Dennoch durfte er seiner Dienstpflicht nicht nachkommen. Zudem bekam die inzwischen ebenfalls erfolgreiche Führungskraft den Schlüssel zum Gerätehaus nicht wieder. Er muss nun bei einem Alarm warten, bis man ihm die Tore aufschließt – ein Vorgang, der erneut für Kopfschütteln sorgt.

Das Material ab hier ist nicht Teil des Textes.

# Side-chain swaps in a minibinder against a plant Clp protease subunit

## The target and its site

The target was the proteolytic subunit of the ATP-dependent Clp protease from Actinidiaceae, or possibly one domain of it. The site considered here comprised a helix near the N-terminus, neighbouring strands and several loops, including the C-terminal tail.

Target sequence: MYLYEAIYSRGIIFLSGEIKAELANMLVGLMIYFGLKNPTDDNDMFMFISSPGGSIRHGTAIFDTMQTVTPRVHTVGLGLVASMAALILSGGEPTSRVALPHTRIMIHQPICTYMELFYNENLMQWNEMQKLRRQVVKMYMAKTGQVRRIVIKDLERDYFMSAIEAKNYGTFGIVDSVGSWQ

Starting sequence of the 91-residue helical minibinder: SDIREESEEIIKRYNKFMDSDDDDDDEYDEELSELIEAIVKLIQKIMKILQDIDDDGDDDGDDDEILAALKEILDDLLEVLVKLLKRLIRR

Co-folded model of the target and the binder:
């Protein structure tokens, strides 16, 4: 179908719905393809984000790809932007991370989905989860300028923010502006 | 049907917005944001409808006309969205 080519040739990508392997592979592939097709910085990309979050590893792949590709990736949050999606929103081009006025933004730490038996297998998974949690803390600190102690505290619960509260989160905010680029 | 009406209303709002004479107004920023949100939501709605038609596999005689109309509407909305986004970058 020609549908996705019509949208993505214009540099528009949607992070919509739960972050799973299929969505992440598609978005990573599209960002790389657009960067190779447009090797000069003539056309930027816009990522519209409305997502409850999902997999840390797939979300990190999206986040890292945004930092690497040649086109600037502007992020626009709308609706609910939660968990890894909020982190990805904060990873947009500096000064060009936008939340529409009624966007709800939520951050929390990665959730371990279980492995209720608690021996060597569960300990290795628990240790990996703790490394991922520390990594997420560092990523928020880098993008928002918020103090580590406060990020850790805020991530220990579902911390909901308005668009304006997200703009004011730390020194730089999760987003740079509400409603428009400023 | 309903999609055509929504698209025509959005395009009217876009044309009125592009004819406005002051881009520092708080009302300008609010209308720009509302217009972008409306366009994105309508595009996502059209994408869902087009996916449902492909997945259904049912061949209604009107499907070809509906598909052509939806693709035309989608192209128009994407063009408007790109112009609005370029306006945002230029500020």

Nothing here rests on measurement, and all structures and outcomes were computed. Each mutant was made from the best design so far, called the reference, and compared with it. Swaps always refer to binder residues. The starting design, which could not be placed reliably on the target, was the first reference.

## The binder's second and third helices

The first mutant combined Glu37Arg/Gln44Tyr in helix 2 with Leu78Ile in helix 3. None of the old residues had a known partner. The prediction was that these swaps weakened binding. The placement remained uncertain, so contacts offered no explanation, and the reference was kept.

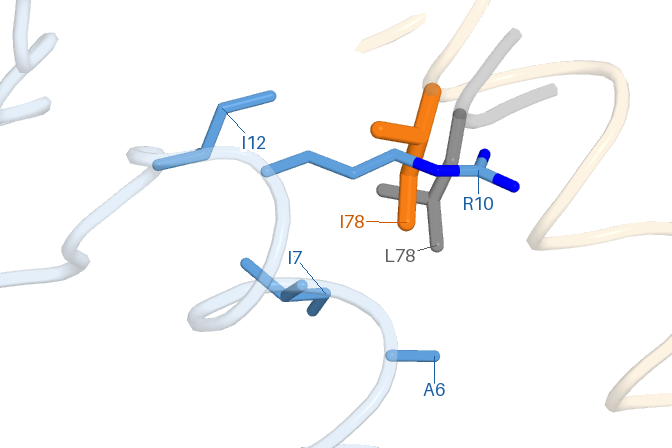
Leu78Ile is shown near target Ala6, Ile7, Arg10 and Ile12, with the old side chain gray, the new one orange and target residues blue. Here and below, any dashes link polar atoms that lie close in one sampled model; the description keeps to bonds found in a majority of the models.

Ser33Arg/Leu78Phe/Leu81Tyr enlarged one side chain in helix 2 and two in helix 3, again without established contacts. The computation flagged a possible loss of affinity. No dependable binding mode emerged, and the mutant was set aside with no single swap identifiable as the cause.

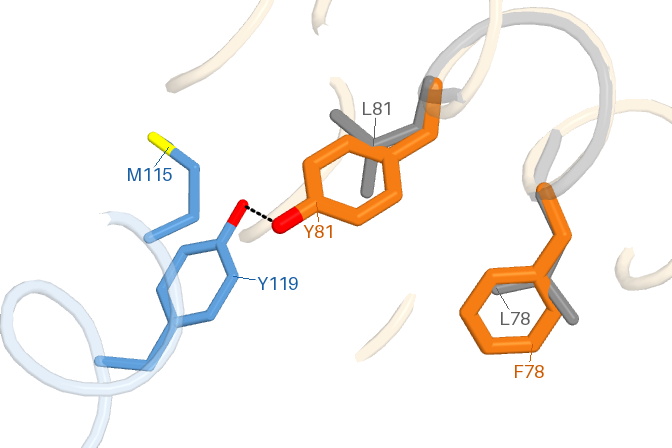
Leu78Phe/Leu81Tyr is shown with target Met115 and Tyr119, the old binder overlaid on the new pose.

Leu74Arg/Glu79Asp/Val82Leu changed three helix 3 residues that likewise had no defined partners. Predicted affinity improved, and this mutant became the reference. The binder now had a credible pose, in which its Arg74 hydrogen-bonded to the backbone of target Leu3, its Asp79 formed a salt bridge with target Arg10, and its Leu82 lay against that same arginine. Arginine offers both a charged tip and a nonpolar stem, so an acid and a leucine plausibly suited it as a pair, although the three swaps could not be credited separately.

Das inzwischen seit Wochen anhaltende juristische Tauziehen rund um die Vorgänge in der Freiwilligen Feuerwehr Halle-Passendorf ist aber noch immer nicht beendet. Das Verwaltungsgericht in Halle muss noch endgültig über die Klage des 24-jährigen Feuerwehrmannes gegen sein Ausschlussverfahren entscheiden. Der Hallenser hatte bereits in erster Instanz vor dem Verwaltungsgericht den Bestand seiner Mitgliedschaft einklagen müssen und fuhr dabei einen von Beobachtern kaum erwarteten Sieg ein. Der Mann war zunächst aus seiner Wehr ausgetreten, hatte dann aber doch einen Rückzieher vom Rückzug gemacht. Die Berufsfeuerwehr um Leiter Robert Pulz als oberster Feuerwehrmann in Halle war jedoch der Meinung, dass die Kündigung sofort bindend war. Das Verwaltungsgericht hatte diese Meinung der Stadt Halle für nichtig erklärt. Doch die Reaktion ähnelte der auf den jüngsten Richterspruch: Noch im Gerichtssaal wurde Feuerwehrmann vom Rechtsamt der Stadt das nun laufende Ausschlussverfahren angedroht, über das erneut Richter entscheiden müssen. Sollte der Feuerwehrmann erneut Erfolg haben, müsste die Stadt auch in diesem Fall für alle entstandenen Gerichts- und Anwaltskosten aufkommen – wie auch in allen Verfahren in den vergangenen Wochen.